*** Provided data ***

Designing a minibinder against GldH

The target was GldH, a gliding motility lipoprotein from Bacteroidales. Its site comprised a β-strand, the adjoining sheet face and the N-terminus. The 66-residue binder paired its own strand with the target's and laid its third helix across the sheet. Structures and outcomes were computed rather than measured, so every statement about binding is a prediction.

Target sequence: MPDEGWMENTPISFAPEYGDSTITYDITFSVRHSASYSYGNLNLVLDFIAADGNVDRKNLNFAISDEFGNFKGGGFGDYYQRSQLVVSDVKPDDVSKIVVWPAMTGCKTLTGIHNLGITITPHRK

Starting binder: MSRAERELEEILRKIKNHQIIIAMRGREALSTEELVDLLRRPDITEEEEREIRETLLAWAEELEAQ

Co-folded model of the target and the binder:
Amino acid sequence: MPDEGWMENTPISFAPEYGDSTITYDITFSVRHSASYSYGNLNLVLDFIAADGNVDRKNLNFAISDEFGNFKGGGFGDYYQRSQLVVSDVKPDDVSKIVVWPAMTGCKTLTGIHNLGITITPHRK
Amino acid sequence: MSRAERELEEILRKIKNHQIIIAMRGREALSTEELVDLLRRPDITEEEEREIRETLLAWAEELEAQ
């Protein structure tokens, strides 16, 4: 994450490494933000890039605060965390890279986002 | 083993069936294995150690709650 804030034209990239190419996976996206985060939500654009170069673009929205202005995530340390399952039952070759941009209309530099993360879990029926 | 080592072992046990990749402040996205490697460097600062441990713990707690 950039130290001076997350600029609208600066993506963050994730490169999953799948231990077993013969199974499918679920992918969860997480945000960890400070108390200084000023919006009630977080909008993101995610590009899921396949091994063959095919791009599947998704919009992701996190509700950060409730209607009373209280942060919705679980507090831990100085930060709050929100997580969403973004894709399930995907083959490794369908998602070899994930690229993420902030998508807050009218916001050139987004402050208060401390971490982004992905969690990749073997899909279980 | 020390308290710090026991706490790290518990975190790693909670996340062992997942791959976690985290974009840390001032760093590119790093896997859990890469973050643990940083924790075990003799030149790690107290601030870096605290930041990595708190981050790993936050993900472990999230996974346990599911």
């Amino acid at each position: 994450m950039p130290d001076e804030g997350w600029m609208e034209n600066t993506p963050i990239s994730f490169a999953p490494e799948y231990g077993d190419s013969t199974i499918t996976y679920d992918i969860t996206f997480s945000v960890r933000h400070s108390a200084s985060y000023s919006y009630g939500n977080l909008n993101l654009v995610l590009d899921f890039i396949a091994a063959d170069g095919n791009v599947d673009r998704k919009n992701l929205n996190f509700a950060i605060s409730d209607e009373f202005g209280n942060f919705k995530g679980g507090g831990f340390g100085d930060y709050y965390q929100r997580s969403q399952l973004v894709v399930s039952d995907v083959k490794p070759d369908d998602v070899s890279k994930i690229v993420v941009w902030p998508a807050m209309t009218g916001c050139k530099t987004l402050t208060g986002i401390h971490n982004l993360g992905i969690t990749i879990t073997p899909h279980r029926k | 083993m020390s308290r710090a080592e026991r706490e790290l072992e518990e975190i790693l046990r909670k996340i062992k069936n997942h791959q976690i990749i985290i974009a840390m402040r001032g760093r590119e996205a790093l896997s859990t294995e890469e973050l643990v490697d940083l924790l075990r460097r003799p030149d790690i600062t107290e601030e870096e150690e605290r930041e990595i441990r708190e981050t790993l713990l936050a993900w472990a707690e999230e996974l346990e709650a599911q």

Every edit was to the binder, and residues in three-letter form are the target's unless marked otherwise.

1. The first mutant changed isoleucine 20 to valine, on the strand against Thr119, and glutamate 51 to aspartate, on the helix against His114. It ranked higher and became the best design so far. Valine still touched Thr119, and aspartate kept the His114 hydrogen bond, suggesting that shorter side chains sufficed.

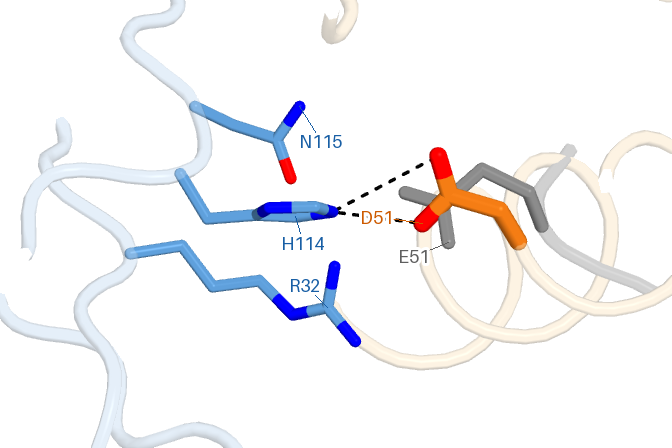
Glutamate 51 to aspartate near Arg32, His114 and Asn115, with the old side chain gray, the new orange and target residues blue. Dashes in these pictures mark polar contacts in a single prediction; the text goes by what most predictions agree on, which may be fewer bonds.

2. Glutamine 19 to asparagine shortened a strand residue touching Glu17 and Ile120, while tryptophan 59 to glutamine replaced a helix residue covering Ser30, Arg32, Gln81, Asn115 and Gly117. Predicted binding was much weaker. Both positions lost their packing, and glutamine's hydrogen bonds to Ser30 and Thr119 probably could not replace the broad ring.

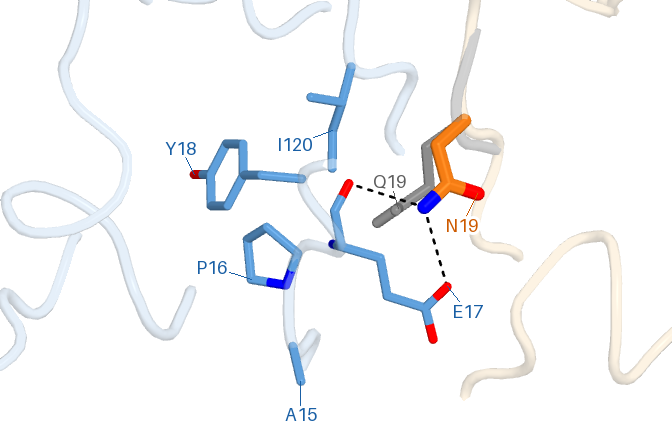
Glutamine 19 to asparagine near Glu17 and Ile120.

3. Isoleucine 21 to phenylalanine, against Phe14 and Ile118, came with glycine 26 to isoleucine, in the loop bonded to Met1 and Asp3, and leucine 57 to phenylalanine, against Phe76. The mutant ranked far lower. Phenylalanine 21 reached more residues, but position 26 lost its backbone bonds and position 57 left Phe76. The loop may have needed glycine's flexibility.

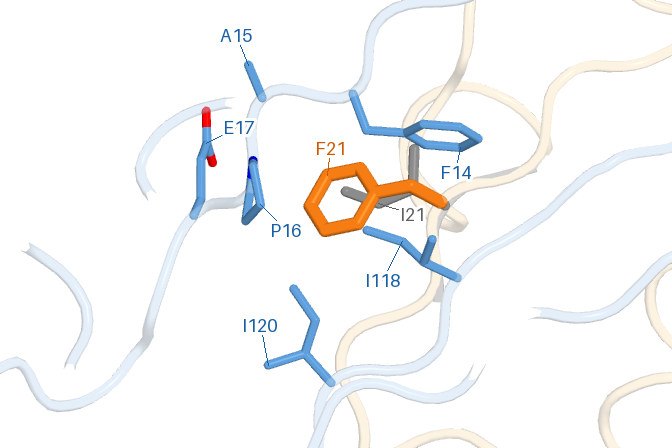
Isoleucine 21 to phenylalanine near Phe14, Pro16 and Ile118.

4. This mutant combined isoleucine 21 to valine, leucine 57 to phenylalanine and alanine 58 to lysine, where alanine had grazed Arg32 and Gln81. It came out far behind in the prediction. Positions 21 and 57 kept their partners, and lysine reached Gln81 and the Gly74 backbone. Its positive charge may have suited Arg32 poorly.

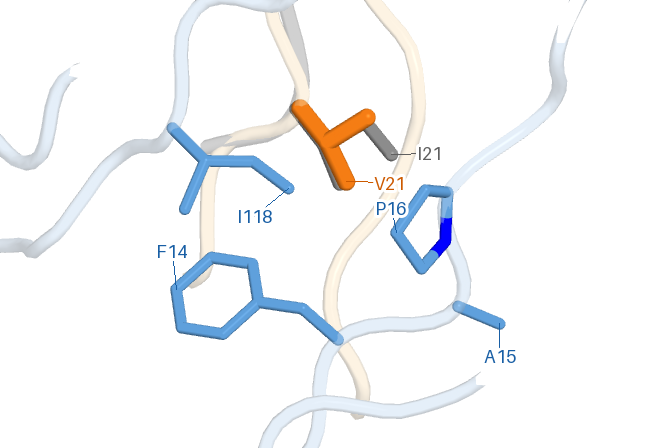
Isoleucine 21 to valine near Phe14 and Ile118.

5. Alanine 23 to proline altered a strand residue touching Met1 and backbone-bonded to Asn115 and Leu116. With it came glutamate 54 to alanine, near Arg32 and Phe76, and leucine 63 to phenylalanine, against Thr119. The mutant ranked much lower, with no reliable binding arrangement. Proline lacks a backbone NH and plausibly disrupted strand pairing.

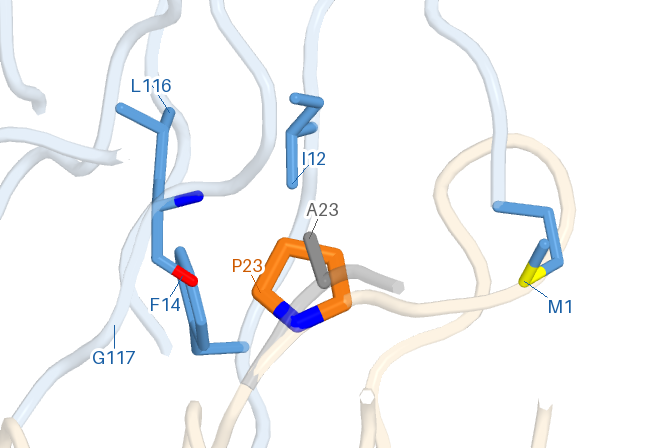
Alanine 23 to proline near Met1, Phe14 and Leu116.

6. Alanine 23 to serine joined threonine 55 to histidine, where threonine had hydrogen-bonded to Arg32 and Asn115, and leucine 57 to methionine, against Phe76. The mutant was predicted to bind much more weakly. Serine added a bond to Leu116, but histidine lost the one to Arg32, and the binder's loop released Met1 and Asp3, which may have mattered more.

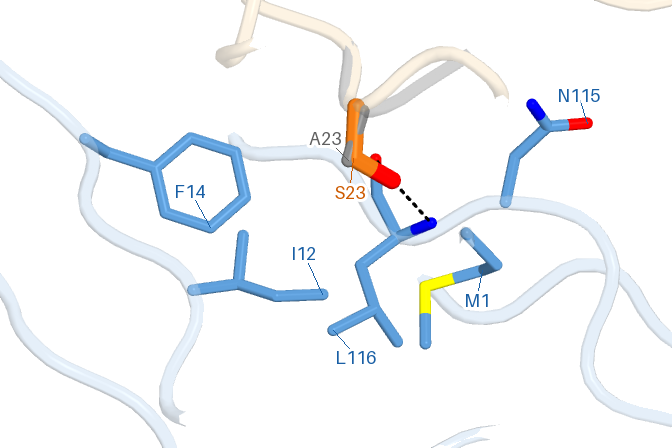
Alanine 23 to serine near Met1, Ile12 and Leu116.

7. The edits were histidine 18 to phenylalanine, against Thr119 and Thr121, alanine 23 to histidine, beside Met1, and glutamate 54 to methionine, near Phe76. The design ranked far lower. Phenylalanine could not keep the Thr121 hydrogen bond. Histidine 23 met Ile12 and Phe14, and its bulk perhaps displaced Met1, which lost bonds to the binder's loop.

*** End of Provided data ***
*** Provided data ***

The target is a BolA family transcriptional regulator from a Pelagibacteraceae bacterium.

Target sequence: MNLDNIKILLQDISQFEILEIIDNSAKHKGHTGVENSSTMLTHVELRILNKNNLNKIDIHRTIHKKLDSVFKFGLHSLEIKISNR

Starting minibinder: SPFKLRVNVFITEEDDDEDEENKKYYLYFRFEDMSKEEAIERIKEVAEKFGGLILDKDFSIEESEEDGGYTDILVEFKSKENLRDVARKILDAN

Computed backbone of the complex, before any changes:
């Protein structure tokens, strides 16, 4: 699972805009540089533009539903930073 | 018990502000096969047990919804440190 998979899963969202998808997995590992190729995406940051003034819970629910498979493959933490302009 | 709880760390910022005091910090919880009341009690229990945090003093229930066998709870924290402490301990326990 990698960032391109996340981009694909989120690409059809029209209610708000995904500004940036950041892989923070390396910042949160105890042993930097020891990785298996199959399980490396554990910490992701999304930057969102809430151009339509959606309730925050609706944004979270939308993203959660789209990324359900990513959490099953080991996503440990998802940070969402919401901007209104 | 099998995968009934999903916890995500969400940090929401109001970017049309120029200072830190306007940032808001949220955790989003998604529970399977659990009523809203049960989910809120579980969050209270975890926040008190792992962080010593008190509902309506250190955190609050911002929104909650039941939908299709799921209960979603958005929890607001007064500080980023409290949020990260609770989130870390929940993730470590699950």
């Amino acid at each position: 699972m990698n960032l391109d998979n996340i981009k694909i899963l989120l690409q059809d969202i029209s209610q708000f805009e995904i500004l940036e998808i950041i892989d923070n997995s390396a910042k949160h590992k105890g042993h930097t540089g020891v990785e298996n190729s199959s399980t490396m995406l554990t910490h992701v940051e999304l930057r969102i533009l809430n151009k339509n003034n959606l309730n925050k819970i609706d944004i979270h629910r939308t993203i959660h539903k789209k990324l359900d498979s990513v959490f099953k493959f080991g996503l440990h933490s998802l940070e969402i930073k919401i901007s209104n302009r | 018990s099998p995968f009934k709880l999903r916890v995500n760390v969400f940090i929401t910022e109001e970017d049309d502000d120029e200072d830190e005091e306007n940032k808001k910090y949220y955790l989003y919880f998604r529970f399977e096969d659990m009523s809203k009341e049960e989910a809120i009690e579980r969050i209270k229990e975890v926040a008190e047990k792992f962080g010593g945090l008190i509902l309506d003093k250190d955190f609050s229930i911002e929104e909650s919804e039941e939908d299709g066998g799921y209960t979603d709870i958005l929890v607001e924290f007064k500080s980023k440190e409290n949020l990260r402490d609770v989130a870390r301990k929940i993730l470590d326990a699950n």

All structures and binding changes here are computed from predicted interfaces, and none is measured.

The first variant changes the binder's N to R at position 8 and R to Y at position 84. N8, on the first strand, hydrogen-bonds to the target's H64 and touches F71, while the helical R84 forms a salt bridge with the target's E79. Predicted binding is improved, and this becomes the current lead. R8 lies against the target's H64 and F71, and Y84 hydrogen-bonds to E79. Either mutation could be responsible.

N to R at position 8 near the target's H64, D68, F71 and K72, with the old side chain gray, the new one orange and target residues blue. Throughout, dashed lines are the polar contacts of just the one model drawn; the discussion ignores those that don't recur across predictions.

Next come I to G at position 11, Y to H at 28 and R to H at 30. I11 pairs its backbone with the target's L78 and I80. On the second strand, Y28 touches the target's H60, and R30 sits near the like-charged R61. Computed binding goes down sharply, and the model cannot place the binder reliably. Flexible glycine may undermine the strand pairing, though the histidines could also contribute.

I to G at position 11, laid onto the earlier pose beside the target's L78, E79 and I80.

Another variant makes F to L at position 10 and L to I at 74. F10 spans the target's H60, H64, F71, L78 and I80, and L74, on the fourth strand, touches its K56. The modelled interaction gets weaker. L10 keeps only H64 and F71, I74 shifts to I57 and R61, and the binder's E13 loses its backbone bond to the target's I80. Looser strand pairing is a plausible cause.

*** End of Provided data ***
*** Provided data ***

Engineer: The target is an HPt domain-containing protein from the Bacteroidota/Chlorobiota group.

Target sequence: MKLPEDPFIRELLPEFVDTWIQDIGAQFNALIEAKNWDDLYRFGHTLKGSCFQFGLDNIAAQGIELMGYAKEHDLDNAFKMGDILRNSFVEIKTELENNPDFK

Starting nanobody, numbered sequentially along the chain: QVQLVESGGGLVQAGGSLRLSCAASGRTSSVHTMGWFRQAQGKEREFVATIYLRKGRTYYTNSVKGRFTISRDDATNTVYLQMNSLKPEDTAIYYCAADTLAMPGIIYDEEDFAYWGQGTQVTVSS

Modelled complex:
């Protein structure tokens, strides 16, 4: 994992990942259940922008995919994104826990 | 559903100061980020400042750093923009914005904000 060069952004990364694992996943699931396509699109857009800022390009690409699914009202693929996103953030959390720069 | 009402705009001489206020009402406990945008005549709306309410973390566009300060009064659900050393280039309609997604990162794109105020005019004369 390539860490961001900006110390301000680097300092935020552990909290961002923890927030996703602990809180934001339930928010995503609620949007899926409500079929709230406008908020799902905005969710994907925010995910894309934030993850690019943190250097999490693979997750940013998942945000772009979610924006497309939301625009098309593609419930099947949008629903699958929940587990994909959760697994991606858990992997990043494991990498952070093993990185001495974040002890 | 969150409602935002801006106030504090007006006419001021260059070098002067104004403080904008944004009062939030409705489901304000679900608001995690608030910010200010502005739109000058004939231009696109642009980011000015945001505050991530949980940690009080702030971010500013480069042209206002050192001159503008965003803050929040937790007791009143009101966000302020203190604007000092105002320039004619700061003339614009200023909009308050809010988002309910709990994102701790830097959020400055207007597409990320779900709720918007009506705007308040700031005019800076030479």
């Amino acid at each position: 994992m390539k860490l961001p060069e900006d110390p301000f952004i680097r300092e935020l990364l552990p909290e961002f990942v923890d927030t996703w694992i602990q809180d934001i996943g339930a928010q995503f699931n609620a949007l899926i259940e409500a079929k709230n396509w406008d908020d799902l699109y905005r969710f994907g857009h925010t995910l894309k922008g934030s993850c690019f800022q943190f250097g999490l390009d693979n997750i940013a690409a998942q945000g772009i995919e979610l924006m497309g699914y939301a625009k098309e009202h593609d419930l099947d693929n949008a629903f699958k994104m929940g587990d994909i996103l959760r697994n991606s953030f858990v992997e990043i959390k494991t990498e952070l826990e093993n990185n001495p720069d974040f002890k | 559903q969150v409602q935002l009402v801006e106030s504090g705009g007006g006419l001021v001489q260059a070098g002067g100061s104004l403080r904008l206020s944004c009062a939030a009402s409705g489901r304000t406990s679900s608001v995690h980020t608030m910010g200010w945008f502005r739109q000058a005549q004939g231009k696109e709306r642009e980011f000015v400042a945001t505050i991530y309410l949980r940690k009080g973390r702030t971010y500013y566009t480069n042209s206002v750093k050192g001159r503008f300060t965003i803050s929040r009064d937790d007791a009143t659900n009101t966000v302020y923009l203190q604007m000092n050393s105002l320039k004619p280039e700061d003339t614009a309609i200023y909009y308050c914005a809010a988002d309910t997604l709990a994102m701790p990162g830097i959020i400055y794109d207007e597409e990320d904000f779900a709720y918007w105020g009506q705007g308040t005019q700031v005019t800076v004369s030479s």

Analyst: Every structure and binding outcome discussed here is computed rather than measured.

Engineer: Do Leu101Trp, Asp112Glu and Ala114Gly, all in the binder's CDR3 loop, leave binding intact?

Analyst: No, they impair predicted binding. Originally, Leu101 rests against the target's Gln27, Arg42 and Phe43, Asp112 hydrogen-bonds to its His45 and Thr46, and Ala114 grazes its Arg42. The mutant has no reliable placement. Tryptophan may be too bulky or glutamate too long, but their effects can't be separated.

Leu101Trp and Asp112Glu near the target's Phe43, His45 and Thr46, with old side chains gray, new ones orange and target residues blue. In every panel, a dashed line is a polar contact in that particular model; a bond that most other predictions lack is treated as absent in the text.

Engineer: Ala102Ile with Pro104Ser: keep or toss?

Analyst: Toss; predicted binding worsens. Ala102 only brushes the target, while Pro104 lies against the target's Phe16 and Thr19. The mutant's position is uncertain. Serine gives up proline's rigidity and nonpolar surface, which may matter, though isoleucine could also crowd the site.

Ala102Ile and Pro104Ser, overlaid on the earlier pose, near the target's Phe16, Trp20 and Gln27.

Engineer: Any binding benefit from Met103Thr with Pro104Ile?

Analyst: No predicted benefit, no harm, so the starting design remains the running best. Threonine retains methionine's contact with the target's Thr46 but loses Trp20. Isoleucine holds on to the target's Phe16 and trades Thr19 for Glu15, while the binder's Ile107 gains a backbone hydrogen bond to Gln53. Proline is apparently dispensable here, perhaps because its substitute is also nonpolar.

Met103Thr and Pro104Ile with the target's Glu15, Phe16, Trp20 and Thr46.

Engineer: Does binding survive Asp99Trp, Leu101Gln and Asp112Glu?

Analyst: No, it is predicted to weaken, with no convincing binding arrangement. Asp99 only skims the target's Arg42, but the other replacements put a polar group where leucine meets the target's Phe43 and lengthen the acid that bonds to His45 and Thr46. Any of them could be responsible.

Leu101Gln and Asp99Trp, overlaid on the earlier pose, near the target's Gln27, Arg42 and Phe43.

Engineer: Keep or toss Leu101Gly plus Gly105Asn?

*** End of Provided data ***

Instructions for the task:
Scan the records for the word "first" and copy every line where it is found.

Result for this exercise:
1. The first mutant changed isoleucine 20 to valine, on the strand against Thr119, and glutamate 51 to aspartate, on the helix against His114. It ranked higher and became the best design so far. Valine still touched Thr119, and aspartate kept the His114 hydrogen bond, suggesting that shorter side chains sufficed.
The first variant changes the binder's N to R at position 8 and R to Y at position 84. N8, on the first strand, hydrogen-bonds to the target's H64 and touches F71, while the helical R84 forms a salt bridge with the target's E79. Predicted binding is improved, and this becomes the current lead. R8 lies against the target's H64 and F71, and Y84 hydrogen-bonds to E79. Either mutation could be responsible.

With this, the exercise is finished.